======== Records supplied ========

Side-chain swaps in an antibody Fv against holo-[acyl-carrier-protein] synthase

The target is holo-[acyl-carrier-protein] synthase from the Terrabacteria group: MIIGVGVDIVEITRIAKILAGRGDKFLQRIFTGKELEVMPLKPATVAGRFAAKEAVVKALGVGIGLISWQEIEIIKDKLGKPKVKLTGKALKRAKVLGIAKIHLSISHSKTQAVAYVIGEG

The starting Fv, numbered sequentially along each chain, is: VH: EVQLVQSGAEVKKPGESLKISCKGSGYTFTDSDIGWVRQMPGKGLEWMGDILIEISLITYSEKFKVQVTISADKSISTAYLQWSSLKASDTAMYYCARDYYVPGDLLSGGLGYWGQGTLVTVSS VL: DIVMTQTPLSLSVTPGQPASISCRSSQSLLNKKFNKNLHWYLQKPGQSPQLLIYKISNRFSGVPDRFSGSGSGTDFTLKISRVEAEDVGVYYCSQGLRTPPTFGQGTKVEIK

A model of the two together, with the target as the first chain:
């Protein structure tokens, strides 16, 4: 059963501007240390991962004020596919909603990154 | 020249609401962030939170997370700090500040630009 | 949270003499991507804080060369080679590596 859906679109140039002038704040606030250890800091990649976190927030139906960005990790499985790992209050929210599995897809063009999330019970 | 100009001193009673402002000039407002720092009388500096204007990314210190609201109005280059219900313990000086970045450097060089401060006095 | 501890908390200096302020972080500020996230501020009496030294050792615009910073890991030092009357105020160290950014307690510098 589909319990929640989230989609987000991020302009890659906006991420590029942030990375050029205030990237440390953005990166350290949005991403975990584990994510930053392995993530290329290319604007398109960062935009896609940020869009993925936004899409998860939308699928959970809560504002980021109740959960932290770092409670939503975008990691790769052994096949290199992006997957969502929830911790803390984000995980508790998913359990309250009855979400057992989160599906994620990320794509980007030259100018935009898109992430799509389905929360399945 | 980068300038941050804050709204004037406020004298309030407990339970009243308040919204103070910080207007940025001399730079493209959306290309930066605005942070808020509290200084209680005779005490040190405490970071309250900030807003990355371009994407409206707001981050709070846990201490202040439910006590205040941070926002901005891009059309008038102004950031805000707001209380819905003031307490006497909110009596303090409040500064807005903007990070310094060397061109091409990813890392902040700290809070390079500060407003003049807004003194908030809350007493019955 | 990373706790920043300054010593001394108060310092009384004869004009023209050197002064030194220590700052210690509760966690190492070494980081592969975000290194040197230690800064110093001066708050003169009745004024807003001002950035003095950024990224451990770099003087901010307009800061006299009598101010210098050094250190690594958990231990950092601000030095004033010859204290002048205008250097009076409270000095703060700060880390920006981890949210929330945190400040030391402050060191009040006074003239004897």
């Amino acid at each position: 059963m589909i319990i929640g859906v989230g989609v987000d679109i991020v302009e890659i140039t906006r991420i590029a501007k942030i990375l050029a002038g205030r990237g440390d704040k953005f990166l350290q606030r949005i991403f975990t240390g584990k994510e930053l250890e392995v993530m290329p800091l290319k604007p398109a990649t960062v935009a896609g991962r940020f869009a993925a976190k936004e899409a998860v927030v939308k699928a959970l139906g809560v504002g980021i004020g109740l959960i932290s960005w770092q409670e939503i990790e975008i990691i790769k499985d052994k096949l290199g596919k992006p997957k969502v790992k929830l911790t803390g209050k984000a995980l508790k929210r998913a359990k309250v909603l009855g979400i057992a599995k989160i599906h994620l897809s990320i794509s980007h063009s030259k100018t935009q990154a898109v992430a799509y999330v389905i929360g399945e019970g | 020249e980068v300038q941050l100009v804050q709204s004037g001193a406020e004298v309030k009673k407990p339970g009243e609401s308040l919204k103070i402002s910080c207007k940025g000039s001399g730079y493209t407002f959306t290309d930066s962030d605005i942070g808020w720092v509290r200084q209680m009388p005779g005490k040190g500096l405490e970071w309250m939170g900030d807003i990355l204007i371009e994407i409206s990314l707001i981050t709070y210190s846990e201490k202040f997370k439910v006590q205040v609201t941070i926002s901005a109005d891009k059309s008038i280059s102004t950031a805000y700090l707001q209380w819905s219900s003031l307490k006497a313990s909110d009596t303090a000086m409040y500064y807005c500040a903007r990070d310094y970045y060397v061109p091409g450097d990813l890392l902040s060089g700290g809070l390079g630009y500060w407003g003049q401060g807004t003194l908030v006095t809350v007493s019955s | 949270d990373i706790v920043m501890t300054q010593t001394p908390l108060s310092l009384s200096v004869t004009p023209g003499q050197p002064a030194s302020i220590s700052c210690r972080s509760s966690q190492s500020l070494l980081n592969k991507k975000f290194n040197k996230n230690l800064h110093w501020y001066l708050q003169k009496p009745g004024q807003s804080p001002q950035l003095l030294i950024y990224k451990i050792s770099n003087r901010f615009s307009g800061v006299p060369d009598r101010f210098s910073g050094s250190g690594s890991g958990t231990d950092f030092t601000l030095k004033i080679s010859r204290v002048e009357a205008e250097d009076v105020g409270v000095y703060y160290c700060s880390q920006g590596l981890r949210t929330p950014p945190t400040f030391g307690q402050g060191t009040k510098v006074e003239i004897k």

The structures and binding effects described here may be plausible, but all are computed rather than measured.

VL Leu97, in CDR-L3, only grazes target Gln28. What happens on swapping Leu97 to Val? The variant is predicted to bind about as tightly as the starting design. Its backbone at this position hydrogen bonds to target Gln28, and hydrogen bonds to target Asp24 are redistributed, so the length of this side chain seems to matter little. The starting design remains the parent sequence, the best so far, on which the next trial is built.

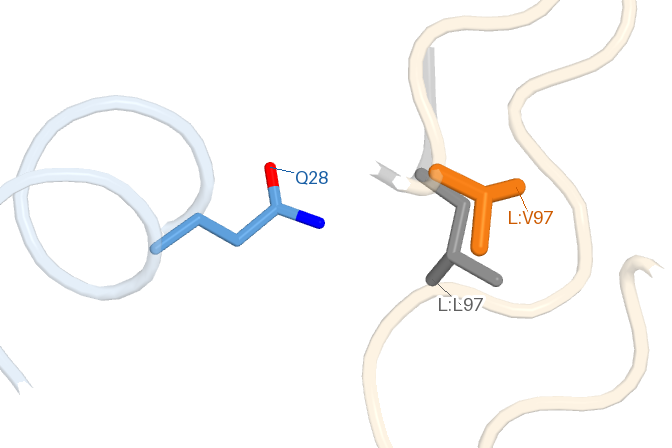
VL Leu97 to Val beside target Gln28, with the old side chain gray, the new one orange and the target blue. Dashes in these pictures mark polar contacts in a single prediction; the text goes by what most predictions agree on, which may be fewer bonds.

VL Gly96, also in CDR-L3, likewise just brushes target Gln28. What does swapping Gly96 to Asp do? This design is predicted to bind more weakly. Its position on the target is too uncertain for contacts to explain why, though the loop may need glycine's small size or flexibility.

========

The answer is the run of lines that starts at the one containing "VL Leu97 to" and ends at the last line of the material, reproduced exactly.

__Solution__:
VL Leu97 to Val beside target Gln28, with the old side chain gray, the new one orange and the target blue. Dashes in these pictures mark polar contacts in a single prediction; the text goes by what most predictions agree on, which may be fewer bonds.

VL Gly96, also in CDR-L3, likewise just brushes target Gln28. What does swapping Gly96 to Asp do? This design is predicted to bind more weakly. Its position on the target is too uncertain for contacts to explain why, though the loop may need glycine's small size or flexibility.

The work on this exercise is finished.